We know a few other details that are interesting. There is some production. It is assembled by machines, not by hand. One of their products is a powered trailer used to lower truck fuel consumption. They created a battery storage trailer to charge the other trailers, because no adequate charging infrastructure was available to charge their trailer product demos. The storage needed to do that is sizable, in the 10 MWh realm. This is consistent with at least some factory production. The claim of one GWh production is about the size of a good pilot line. Finland has a reasonable level of battery infrastructure.

What About Solid State?

This is the biggest mystery in all of it. CATL, BYD, Toyota, and others have struggled without success for many years. In the wake of the Donut Labs announcement, predictably, the others have responded with plans in the near future or limited production, anything that feeds the limitless hunger of the social media piranha frenzy. It is important to understand why solid state is so difficult. I mentioned the regular, cage-like crystal structure of the cathode and how expansion and contraction could damage it. Solid state has one more problem. It is solids, not liquids. That cathode and the anode both have a bumpy surface. Any solid electrolyte is composed of solids. A liquid can fill the pores, gaps, and bumps. Up until now, efforts have been made to force the solids into contact with high pressure. This has not been a production-worthy, low-cost approach. There are low quantities available from Quantumscape for example. Whatever anyone does, it has to solve the problem mating an uneven solid surface to a solid. Some of the attempts have failed because solid structures that expand and contract can crack. The result has been short cycle life.

What Could It Be?

There is a video that guesses what it might be and does find some useful information about the company. I give Miss GoElectric credit for digging up facts. The speculative part is interesting for detectives and might be entertaining, but probably has some mistakes in it. There are some patents and there was a deal with another company, Nordic Nano. What could fit from the clues? Let me be direct. The voltage range from 2.5V to 4V is a dead ringer for a sodium-ion battery. We know from Naxtra that a sodium-ion battery can have a self-formed, or anodeless, construction. That improves performance. We know if we pay attention to Shirley Meng, a researcher’s goal is to do both a self-forming anode and solid state. We also know from her teachings that if this is done, 400 Wh/kg values are expected. We also know that sodium-ion tech has extended temperature range operation, in liquid electrolyte, and that solid state will improve that. We know that sodium-ion tech has impressive safety, and high temperatures will not cause it to explode or burn rapidly. So, is there anything really that unbelievable about it being a solid-state, sodium-ion battery? No, not really. It is not the sodium part of it, or the performance that is so unusual. The only part we have not seen any particular knowledge of is solid state. So that is what we need to talk about. Any tech can be solid state.
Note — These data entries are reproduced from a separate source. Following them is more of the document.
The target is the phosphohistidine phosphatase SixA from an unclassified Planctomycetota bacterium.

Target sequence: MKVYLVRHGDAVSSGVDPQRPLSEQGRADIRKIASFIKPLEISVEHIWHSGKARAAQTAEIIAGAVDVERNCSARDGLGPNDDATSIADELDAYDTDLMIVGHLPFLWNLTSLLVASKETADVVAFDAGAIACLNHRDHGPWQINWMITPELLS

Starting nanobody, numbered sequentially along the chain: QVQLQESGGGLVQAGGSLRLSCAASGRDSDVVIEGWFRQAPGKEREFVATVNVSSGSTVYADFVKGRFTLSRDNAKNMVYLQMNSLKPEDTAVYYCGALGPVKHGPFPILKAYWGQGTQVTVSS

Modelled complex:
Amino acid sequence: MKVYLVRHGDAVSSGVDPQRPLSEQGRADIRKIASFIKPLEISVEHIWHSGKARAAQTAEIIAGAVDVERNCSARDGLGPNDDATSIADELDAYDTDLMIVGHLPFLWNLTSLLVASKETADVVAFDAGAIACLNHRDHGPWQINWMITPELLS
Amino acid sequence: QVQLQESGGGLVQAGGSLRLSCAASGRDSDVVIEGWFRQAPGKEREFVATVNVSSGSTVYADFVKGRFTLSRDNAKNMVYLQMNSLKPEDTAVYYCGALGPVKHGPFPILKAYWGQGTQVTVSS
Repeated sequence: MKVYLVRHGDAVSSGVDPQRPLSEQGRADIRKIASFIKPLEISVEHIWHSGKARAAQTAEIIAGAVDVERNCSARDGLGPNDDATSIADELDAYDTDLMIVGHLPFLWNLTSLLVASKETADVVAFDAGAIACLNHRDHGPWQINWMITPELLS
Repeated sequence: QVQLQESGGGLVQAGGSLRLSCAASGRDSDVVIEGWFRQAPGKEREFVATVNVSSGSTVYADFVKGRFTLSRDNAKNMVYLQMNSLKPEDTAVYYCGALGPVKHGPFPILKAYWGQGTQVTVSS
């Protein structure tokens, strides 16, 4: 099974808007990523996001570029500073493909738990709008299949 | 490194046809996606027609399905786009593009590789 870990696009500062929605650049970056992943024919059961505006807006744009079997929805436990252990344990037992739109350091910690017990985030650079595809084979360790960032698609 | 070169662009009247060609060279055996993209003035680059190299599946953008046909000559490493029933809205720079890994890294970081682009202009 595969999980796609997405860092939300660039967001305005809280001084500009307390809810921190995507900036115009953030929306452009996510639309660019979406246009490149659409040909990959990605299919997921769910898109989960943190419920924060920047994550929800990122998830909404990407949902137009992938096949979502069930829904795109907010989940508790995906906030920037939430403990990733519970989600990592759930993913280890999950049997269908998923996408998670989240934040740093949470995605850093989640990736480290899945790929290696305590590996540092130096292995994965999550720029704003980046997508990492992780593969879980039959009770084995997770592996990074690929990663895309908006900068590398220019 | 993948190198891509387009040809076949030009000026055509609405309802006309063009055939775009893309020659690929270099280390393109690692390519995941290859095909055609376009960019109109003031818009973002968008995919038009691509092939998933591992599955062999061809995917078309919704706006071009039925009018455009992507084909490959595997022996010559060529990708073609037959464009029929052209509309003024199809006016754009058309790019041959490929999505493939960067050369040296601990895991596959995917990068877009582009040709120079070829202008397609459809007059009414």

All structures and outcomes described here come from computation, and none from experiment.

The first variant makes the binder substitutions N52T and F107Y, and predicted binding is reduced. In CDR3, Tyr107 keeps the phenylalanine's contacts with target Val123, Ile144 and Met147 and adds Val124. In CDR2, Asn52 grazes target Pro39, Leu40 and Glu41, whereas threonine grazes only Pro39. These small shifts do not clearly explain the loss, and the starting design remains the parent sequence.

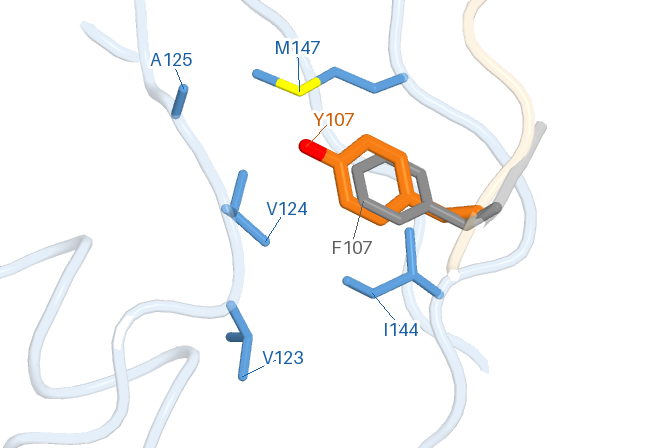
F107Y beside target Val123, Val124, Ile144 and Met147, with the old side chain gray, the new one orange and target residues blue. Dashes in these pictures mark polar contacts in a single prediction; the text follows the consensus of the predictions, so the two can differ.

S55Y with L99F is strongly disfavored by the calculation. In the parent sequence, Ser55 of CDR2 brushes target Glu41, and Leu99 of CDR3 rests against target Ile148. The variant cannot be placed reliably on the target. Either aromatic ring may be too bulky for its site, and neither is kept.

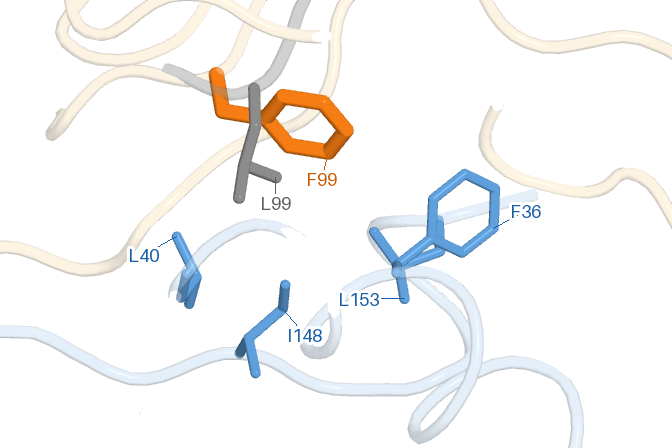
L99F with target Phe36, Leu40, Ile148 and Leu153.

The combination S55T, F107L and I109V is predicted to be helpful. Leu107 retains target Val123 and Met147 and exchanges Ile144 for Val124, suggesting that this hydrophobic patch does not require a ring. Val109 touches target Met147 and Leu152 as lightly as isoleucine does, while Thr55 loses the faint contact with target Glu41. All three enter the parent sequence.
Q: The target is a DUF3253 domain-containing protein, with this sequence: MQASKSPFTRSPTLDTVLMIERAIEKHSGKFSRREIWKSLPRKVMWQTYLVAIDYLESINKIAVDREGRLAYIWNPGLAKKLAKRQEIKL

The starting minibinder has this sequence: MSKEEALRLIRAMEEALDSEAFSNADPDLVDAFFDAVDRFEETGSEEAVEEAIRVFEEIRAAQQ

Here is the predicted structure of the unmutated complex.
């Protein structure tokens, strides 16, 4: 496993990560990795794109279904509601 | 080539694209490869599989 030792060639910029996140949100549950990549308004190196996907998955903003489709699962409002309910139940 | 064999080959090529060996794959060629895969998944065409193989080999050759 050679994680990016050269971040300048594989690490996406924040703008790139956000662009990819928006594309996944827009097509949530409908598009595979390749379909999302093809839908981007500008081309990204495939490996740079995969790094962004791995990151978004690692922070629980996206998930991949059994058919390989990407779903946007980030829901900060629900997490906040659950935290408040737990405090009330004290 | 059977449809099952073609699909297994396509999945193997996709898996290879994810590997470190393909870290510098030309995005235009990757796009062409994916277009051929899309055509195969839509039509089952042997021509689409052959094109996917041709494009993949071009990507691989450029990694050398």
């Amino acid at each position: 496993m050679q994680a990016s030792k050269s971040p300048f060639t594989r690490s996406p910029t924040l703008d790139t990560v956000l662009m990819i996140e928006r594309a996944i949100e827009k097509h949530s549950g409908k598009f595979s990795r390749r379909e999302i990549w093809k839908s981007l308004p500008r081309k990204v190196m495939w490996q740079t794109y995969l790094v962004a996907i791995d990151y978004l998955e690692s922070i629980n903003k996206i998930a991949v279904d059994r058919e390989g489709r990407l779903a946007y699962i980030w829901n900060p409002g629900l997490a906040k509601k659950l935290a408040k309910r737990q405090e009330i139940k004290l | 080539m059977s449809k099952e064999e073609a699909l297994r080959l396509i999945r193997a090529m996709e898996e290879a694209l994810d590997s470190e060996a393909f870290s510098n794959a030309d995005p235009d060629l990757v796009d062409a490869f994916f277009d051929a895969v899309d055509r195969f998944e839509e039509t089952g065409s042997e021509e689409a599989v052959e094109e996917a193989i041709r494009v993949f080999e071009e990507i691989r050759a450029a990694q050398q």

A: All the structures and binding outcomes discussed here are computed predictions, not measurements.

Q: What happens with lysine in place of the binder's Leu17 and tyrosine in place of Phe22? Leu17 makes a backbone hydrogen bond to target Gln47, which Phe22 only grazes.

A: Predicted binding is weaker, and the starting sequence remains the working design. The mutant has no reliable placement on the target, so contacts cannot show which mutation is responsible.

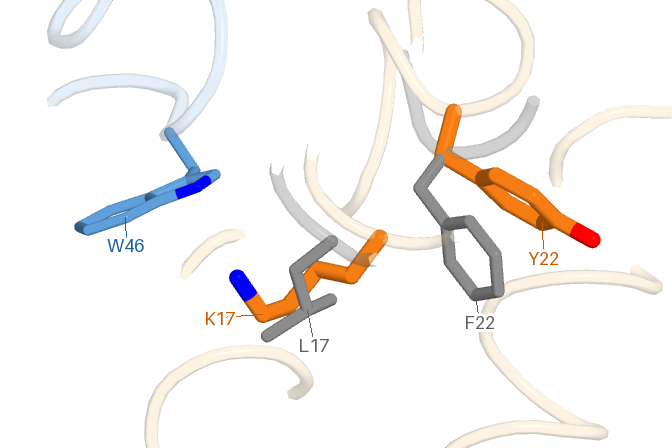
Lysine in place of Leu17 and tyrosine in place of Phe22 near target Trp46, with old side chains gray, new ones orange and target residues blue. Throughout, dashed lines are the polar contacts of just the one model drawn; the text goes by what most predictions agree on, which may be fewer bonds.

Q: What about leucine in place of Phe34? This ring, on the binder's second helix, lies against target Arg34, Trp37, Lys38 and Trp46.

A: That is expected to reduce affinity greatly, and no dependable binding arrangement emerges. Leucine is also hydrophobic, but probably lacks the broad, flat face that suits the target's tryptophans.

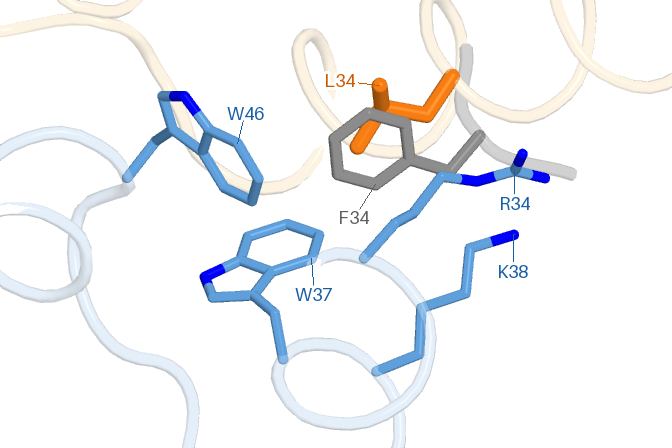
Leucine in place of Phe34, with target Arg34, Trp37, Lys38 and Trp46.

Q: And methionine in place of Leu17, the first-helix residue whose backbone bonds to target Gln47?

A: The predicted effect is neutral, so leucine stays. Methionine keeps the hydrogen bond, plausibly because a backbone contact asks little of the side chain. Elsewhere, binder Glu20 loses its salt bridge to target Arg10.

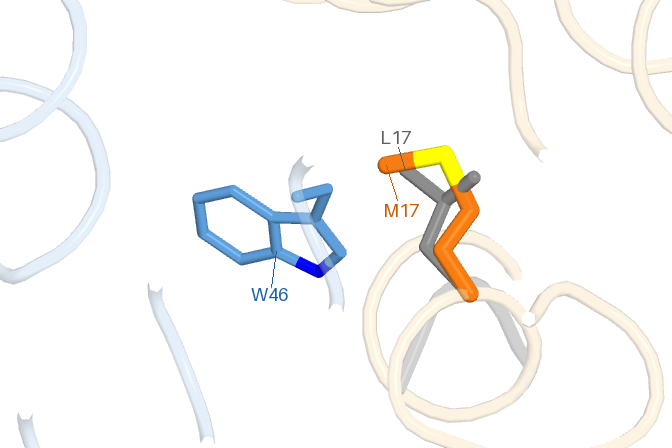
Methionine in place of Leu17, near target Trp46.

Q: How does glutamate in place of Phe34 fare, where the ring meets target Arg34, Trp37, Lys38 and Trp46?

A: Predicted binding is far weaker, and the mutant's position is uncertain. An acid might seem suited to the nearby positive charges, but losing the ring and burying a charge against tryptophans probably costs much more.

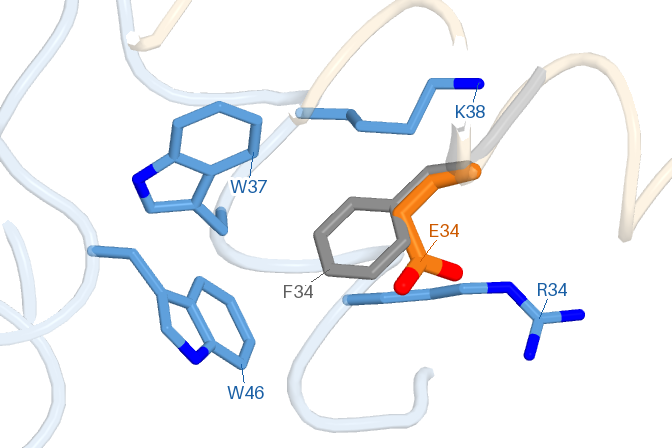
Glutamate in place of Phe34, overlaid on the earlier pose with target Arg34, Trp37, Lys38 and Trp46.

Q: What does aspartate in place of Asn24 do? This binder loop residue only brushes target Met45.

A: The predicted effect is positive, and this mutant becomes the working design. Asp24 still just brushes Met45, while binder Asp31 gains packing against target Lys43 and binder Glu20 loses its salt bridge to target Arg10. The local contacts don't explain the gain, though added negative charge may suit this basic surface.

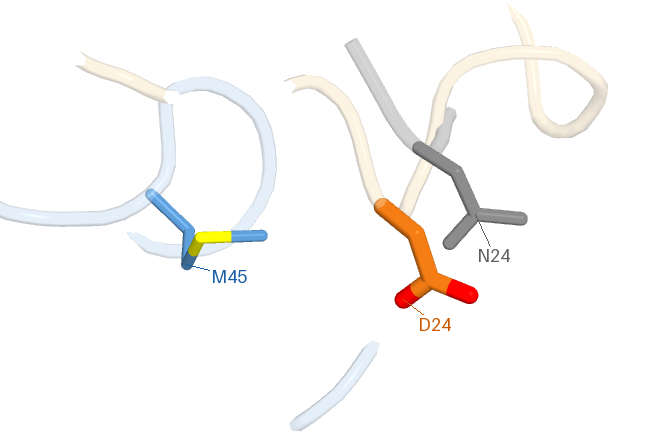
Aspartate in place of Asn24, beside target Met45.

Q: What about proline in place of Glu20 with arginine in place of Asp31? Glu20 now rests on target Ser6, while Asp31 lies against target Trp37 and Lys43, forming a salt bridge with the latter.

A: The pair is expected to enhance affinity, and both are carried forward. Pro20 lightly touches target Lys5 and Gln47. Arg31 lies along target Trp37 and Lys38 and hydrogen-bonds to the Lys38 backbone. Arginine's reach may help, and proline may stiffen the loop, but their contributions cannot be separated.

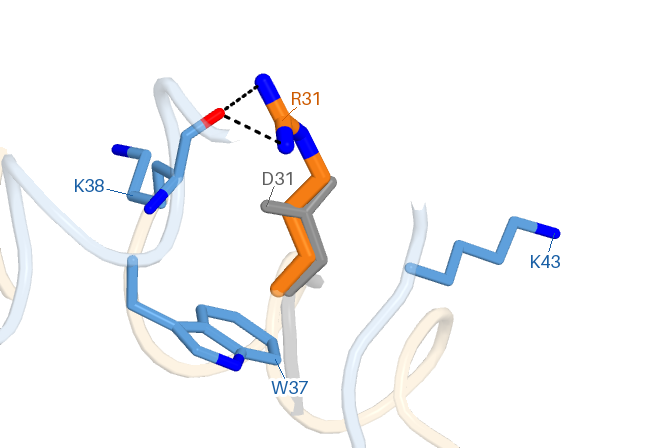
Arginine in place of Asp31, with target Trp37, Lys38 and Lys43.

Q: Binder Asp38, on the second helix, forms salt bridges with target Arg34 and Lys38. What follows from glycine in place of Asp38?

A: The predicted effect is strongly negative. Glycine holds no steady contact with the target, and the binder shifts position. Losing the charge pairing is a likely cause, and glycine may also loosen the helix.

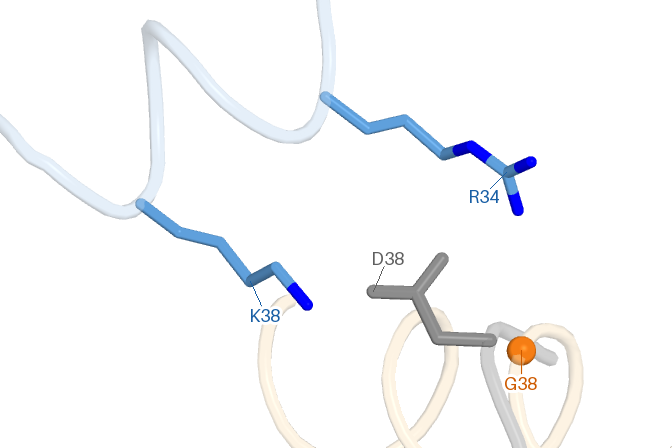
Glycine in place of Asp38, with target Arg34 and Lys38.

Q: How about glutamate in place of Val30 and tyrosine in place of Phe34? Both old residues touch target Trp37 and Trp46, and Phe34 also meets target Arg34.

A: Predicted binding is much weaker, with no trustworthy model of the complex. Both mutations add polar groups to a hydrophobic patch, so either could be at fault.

It can be sodium, lithium, or others. Solid state is only about the electrolyte. If it has a self-forming anode, the anode is not the issue. The cathode is. Then we need to know what type of cathode. We already know TAQ is a kind of cathode that is more than capable of 400 Wh/kg, for one. That does not mean this is what they used, but it does lend credibility to the possibility of such performance. How they get the solids in contact is the key mystery. There is no way they are going to reveal it. Every major company in the world wants to know, and some of them probably have detectives in the field trying to discover it.

That is all we really know. The speculation about Donut Labs’ solid-state battery being a scam is overdone. Let’s wait until more is revealed. Don’t call it a scam until the independent testing is done. There is too much evidence that they are not lying. If it was a scam artist, promising product and giving timelines would be the worst way to do it. Giving too many details would be a poor choice. Leave scams for the experts like Elizabeth Holmes and Trevor Milton. The last thing they would want to do is give a date for independent testing.